Let's talk about Chinese New Year's Eve (chúxī), a very important day in Chinese culture and a very important day for me, a native Chinese, to celebrate.
It's a reunion day for every Chinese family. In most parts of China, grand family gatherings and dinner banquets are held to celebrate. Since it's the last meal of the "old year", the entire family must sit together and enjoy traditional family dishes (which almost always includes dumplings (jiaozi) that the whole family would gather and make from scratch starting in the morning). Younger members of the family will kneel and kowtow to older members of the family, wishing them a happy new year and receiving red pouches containing money for new year's gifts. Food and drink offerings are made to ancestors. Door gods and kitchen gods are honored.
It's around this time when you see lots and lots of red and yellow colors everywhere across China, the auspicious colors of joy, luck, happiness, wealth, prosperity, and abundance, to bring in all the good things for the new year to come.
There's an ancient myth of a demon who lived in the western mountains, who wandered the land on the last day of every year, and who would make any human who came cross it ill. The demon had one weakness, which was that it was afraid of the sounds of bamboos. So the ancient Chinese would burn bamboos to keep the demon away from their homes on Chinese New Year's Eve. Nowadays, instead of bamboos, firecrackers would be set off to ward off evil and as a part of the celebration. The demon was said to be named "Xi". "Chuxi" literally translates into "to be rid of xi", which apparently is what people do on Chinese New Year's Eve: get rid of that demon.

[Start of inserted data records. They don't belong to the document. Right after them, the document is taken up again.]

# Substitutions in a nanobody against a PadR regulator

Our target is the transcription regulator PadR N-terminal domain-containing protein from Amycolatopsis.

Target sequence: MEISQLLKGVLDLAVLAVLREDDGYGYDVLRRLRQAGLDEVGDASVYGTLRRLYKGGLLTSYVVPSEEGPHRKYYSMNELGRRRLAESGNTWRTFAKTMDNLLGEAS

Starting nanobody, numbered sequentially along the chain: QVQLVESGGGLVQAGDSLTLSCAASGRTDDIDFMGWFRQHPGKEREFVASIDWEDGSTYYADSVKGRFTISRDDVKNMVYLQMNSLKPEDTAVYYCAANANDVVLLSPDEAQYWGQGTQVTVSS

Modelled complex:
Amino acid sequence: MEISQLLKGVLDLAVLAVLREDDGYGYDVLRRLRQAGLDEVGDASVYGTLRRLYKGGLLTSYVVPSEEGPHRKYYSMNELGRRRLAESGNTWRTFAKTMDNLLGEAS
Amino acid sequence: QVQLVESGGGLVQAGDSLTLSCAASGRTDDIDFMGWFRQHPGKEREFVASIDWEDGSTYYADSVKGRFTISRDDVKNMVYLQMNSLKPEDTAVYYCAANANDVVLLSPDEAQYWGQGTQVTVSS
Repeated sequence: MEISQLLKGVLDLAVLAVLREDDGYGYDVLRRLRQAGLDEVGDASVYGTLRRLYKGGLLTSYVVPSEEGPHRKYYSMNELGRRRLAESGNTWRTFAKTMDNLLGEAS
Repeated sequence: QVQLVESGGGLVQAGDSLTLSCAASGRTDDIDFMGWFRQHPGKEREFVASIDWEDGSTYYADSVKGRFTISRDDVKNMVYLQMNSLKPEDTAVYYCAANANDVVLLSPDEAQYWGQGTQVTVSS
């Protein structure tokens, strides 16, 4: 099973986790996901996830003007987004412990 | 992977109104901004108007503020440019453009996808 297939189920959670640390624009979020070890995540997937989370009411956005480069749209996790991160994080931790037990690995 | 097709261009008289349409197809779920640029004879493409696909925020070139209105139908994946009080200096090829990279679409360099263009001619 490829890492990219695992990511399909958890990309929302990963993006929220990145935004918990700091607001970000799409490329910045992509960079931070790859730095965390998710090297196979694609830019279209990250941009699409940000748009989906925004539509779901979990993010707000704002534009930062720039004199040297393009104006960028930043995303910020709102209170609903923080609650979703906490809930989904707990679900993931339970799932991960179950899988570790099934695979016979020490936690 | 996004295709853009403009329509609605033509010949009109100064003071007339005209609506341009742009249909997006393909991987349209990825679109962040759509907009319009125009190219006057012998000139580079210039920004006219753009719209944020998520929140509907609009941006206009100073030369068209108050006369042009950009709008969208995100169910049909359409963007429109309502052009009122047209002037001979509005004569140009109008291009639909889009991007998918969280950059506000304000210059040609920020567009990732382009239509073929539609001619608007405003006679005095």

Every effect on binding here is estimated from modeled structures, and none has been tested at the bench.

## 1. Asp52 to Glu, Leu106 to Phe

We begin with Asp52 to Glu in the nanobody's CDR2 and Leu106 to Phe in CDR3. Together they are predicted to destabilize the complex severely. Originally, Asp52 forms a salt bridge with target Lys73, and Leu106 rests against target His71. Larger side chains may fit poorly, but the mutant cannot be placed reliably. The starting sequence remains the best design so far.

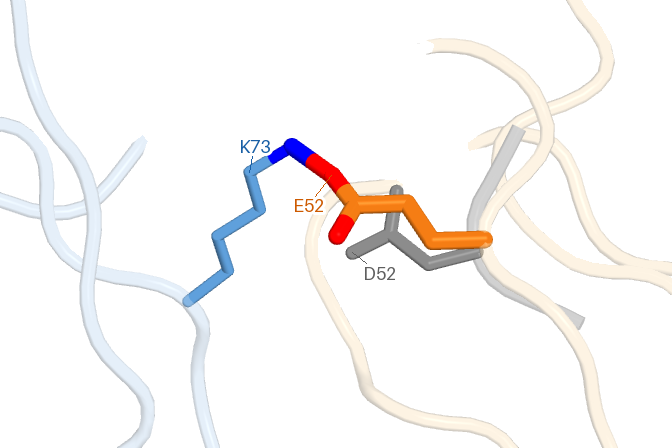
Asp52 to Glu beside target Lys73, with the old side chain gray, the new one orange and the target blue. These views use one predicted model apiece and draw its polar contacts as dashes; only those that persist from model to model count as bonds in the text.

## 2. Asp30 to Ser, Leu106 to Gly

The Spring Festival Gala (similar idea as the Vienna New Year's Concert) is an annual New Year's show that's broadcast live on China Central Television on Chinese New Year's Eve, with various artistic performances and celebrity appearances. Preparations for it take up to 6 months. Since the 1980s, when more and more Chinese families began to have televisions in their homes, the Spring Festival Gala has become a crucial part of Chinese New Year's Eve traditions. Family members will watch TV and eat dumplings together until midnight to welcome another new year.